体力的にも精神的にも消耗したあとは、疲れやすく飽きやすくなる。だから、精神的にも肉体的にも激しい消耗を強いられる過酷な体験のあとでは、バランスも崩れやすくなってより脆い。

 

知性と感性に優れた人の知性も感性も、尊重していたらわざわざ過酷な体験には晒さない。

 

過酷な体験を経て精神的にも肉体的にも脆くなったところで、知性と感性を脅かすような出来事を立て続けに味わうのなら、知性と感性の入れ物そのものが脅かされている。

 

人類が初めて体験するという、大袈裟な形容詞が似合うような時には起こるかもしれないこと。だから知性と感性の入れ物を尊重するなら、知性と感性の入れ物はそのままに、知性も感性も退行した気力と体力には溢れた何かと入れ替わったりしないよう、よく見ておきなさい。

 

という警声を、一読すると訳の分からないあなたが書いたもののなかに感じ取ったんですけど?と聞いてみたいけど、答えなんかあるはずがない。解がないはずの問いにだって、勝手に答えを見つけ出す気力と体力に溢れた何かに対しては深淵も手の出しようがなく、知性も感性も脅かしようがないから。

 

禅が好き、あるいは興味があると聞くと、あら日本かぶれと思いがちだった。

 

だけど解のない答えについて考え続け、考え続けた課程そのものをすっかり明らかにしつつ解らしきものに至る公案っぽいものは、日本的というよりもむしろ非日本的。
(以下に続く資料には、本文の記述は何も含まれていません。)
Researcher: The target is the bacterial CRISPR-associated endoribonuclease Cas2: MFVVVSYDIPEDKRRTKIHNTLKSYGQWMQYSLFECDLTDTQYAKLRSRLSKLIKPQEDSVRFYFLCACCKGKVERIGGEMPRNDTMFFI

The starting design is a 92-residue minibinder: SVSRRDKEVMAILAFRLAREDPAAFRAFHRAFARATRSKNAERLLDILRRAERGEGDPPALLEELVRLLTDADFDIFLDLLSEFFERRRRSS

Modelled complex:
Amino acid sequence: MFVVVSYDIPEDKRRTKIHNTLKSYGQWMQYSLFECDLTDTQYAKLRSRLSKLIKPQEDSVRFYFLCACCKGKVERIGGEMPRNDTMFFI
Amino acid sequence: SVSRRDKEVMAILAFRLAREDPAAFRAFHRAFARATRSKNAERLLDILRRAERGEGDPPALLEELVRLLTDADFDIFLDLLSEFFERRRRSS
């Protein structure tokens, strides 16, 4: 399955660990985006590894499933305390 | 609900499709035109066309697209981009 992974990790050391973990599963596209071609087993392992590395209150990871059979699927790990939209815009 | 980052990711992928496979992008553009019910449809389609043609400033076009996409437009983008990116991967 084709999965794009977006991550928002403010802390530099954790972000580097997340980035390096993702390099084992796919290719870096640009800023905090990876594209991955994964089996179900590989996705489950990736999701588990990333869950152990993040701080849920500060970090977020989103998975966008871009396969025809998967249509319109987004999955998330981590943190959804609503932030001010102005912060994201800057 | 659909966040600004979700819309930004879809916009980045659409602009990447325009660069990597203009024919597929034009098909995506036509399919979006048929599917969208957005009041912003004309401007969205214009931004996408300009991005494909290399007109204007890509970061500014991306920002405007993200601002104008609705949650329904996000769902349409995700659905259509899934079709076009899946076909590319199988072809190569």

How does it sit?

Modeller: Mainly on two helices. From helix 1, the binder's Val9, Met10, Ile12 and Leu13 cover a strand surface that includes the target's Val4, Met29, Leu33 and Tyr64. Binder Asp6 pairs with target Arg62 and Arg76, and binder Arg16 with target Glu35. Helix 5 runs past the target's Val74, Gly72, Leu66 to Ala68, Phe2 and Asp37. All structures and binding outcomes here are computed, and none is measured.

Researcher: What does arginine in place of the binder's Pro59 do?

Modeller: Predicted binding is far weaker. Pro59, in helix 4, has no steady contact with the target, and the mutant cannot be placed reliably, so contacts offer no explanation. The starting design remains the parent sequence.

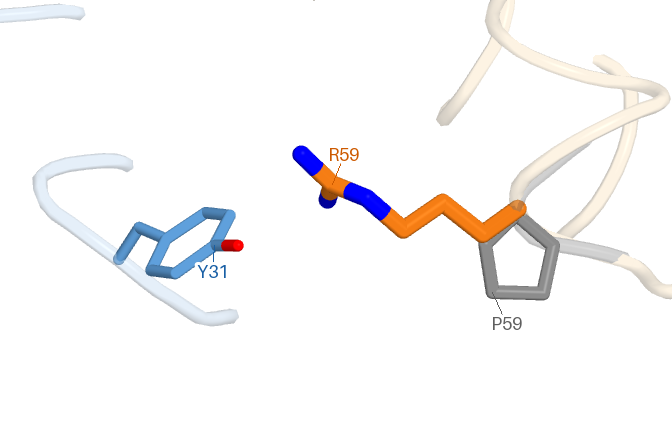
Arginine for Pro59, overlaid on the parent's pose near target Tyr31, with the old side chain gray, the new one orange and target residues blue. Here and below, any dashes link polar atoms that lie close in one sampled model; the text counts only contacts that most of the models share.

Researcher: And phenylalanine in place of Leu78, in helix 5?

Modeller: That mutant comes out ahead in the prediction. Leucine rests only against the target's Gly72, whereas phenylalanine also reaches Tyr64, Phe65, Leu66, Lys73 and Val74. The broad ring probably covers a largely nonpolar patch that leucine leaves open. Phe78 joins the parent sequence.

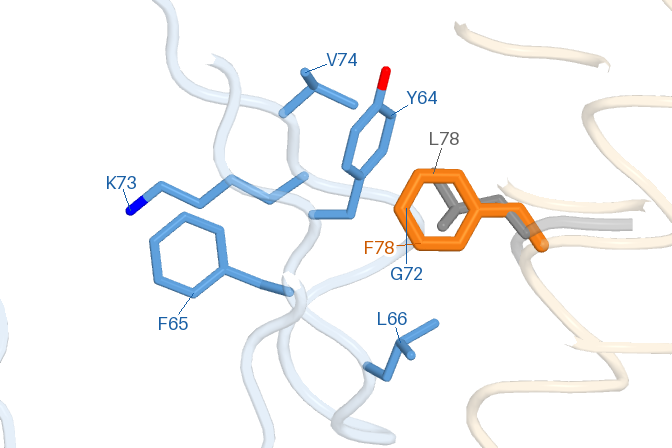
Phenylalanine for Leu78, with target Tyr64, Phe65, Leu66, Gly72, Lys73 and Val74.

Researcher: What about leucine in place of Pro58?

感性に逃げないから。

 

解のない答えを考え続けることは本来苦行で、苦行を続けるのなら感性に反してる。感性に反しながらも知的に考え続け、感性も納得するような解らしきものに到達したその時に、知性と感性は共存してる。

 

感性に支配された何かが知性を獲得する瞬間って、そんなものなのかも。

 

死者について考えることは、自分のなかでは目一杯クリスマス。